■ **Problem statement**
Go through the records below line by line and report how many lines include "helix", giving the number only.

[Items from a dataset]
·····

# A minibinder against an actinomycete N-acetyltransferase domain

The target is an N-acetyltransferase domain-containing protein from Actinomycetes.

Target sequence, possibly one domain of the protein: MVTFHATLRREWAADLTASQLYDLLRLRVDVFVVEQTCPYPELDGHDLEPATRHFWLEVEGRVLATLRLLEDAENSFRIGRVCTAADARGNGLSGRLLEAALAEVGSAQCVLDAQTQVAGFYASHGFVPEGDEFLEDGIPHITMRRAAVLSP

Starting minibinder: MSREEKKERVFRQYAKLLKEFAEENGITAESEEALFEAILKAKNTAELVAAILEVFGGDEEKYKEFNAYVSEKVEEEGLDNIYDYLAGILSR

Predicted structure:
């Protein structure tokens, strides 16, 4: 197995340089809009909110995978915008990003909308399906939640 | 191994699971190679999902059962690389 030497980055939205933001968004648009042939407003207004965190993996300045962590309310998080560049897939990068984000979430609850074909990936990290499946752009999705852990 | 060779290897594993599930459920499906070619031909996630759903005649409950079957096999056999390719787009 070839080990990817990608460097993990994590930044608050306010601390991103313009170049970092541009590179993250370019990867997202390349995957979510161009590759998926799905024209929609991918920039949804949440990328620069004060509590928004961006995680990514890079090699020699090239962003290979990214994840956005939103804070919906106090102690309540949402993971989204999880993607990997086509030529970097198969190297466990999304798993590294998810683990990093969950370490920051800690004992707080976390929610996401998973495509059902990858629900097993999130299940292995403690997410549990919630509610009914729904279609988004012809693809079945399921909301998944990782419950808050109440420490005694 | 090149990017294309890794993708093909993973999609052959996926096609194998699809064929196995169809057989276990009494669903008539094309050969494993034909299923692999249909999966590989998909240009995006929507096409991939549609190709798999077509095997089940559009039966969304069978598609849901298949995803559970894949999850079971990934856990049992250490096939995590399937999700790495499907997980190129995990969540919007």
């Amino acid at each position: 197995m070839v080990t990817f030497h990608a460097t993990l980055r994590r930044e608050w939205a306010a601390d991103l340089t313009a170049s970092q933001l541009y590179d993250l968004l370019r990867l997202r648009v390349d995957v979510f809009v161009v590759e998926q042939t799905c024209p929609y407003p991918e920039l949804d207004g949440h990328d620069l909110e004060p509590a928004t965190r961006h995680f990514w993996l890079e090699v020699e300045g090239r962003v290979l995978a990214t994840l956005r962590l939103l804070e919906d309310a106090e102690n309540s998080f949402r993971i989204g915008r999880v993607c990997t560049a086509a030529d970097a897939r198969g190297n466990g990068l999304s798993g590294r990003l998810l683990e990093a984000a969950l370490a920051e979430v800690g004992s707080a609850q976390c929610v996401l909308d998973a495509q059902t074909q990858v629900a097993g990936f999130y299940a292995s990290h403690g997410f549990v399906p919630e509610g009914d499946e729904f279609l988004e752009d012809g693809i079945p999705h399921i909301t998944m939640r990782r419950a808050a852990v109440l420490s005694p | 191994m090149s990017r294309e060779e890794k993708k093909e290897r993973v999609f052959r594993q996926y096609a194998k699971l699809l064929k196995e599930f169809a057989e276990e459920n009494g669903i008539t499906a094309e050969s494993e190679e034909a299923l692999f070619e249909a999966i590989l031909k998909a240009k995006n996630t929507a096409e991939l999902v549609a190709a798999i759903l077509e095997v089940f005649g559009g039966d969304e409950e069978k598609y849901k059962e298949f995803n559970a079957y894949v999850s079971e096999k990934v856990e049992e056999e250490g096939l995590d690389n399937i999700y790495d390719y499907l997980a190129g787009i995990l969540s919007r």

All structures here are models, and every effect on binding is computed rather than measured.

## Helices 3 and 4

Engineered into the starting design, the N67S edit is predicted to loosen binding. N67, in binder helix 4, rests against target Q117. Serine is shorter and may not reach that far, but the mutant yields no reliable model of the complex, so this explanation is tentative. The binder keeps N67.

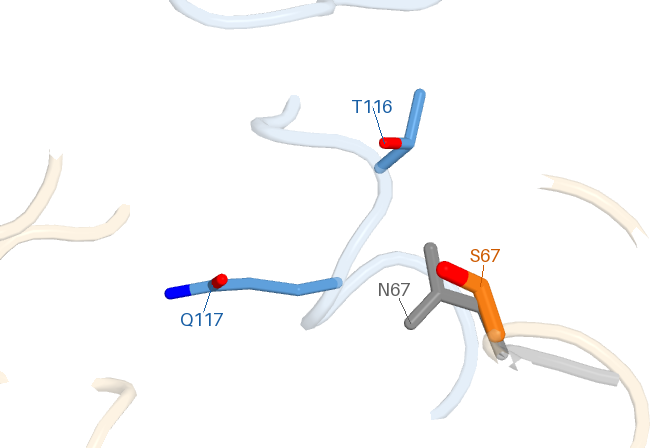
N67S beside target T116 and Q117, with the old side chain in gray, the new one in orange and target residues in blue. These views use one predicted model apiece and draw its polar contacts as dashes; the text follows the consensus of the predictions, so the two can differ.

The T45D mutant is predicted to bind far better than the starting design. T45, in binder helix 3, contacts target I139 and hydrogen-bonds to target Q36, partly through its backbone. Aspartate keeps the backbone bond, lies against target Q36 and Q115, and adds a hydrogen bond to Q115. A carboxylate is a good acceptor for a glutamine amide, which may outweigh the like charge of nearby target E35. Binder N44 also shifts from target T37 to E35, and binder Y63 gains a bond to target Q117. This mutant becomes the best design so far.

·····

■ **Written response**
2